Stephen Hawking warns AI could 'replace humans altogether' and create a 'new form of life'
This isn't the first time that Hawking has warned about the rapid development of AI and its potential danger to humanity.
Famed physicist Professor Stephen Hawking has voiced serious concerns over the growth and development of artificial intelligence, warning that someone may create a superior AI that could outperform humans and possibly "replace humans altogether". In an interview with Wired magazine, Hawking said this may result in a "new form of life".
"I fear that AI may replace humans altogether," Hawking told Wired, according to a report in Cambridge News. "If people design computer viruses, someone will design AI that improves and replicates itself. This will be a new form of life that outperforms humans."
This isn't the first time that Hawking has warned about the rapid development of AI and its potential danger to humanity.
At the launch of Cambridge University's £10m ($13m) Leverhulme Centre for the Future of Intelligence in October last year, Hawking said the rise of powerful AI will be "either the best or the worst thing ever to happen to humanity".
"I believe there is no deep difference between what can be achieved by a biological brain and what can be achieved by a computer. It therefore follows that computers can, in theory, emulate human intelligence — and exceed it," Hawking had said at the time, noting that the technology could be used to eradicate disease, poverty and the battle against climate change.
However, he also said the technology could be used to develop powerful autonomous weapons or "new ways for the few to oppress the many".
"Success in creating AI could be the biggest event in the history of our civilisation," Hawking had said in 2016. "But it could also be the last – unless we learn how to avoid the risks.
"Recent landmarks, such as self-driving cars, or a computer winning at the game of Go, are signs of what is to come. Enormous levels of investment are pouring into this technology.
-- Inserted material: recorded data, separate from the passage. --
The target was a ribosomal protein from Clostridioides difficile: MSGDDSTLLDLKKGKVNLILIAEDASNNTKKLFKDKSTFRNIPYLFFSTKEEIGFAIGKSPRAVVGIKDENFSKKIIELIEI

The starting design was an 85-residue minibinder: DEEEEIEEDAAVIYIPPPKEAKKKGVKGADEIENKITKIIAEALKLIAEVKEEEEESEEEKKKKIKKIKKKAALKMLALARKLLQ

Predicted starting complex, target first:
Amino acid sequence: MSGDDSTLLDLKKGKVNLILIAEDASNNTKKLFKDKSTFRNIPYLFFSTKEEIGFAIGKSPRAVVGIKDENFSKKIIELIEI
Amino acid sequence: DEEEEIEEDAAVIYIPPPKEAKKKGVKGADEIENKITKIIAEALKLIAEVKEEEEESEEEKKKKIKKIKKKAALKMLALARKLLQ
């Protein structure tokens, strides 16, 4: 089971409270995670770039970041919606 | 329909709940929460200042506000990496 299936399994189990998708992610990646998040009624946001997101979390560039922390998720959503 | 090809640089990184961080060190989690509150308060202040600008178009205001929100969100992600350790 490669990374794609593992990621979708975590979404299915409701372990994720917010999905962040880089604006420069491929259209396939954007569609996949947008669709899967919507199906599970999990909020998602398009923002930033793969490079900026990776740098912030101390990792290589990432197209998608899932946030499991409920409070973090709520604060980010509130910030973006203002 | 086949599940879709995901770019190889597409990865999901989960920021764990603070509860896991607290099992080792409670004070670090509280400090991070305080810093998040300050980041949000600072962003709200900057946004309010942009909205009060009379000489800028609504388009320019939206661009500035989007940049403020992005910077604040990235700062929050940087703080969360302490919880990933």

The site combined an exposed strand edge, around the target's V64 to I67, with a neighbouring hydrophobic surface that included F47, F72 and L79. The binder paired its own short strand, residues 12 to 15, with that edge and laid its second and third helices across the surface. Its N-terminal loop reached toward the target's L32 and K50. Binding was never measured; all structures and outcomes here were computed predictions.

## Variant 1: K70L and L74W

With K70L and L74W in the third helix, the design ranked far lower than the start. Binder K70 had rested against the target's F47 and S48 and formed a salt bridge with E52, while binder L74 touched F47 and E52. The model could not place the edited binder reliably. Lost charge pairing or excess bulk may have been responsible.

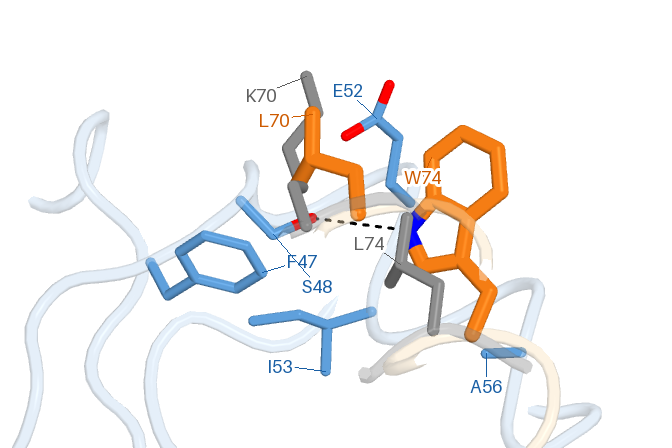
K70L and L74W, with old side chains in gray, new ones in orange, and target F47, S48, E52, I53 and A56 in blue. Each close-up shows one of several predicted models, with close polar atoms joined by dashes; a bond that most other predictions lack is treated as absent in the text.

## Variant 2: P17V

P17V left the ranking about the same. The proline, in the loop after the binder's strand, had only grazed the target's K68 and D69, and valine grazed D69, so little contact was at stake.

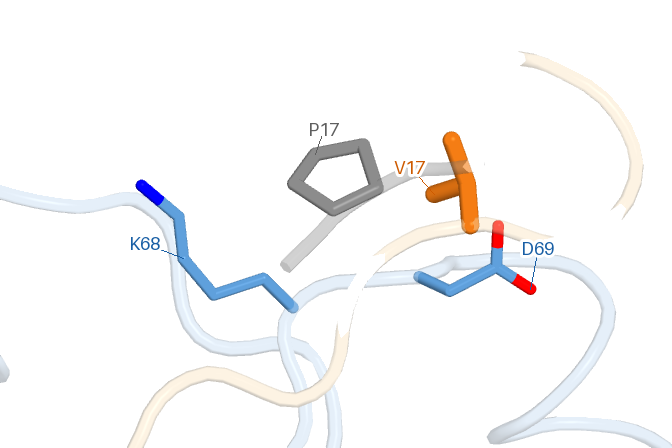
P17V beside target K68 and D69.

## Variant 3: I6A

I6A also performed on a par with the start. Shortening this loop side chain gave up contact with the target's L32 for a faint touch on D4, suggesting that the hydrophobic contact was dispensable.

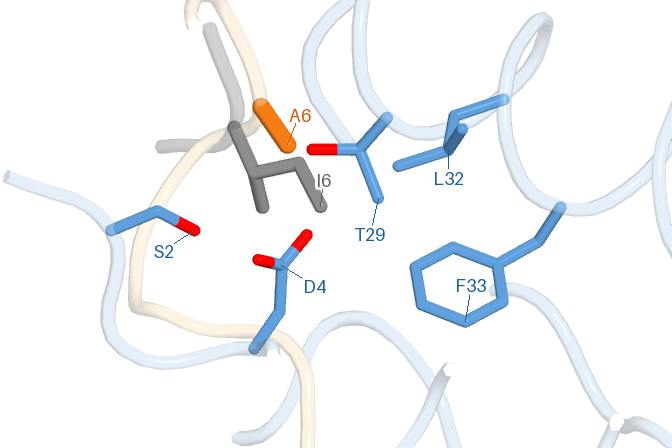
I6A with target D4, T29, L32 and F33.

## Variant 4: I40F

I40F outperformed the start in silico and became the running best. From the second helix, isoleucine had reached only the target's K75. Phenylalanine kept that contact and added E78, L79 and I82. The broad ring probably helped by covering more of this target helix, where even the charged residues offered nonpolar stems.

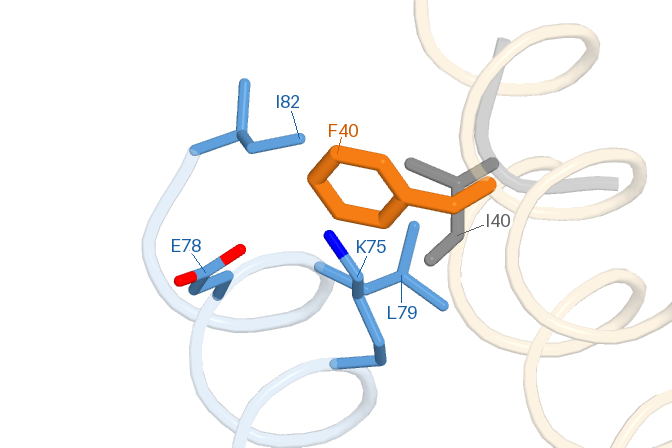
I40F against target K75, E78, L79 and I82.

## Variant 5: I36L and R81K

The achievements we have seen so far will surely pale against what the coming decades will bring."
Tesla and SpaceX CEO Elon Musk has also long expressed his concerns about AI, describing it as a "fundamental and existential risk to humanity". He recently spoke out against former Uber employee Anthony Levandowski, who apparently founded a non-profit religious organisation that called for the creation of an AI-based "Godhead".
Levandowski — the lead engineer at the heart of the Uber-Waymo lawsuit over self-driving technology — reportedly filed paperwork in September 2015 to create the "Way of the Future", which seeks to "contribute to the betterment of society" through the "understanding and worship of the Godhead".
In a tweet last week, Musk said Levandowski should be "on the list of people who should absolutely *not* be allowed to develop digital superintelligence".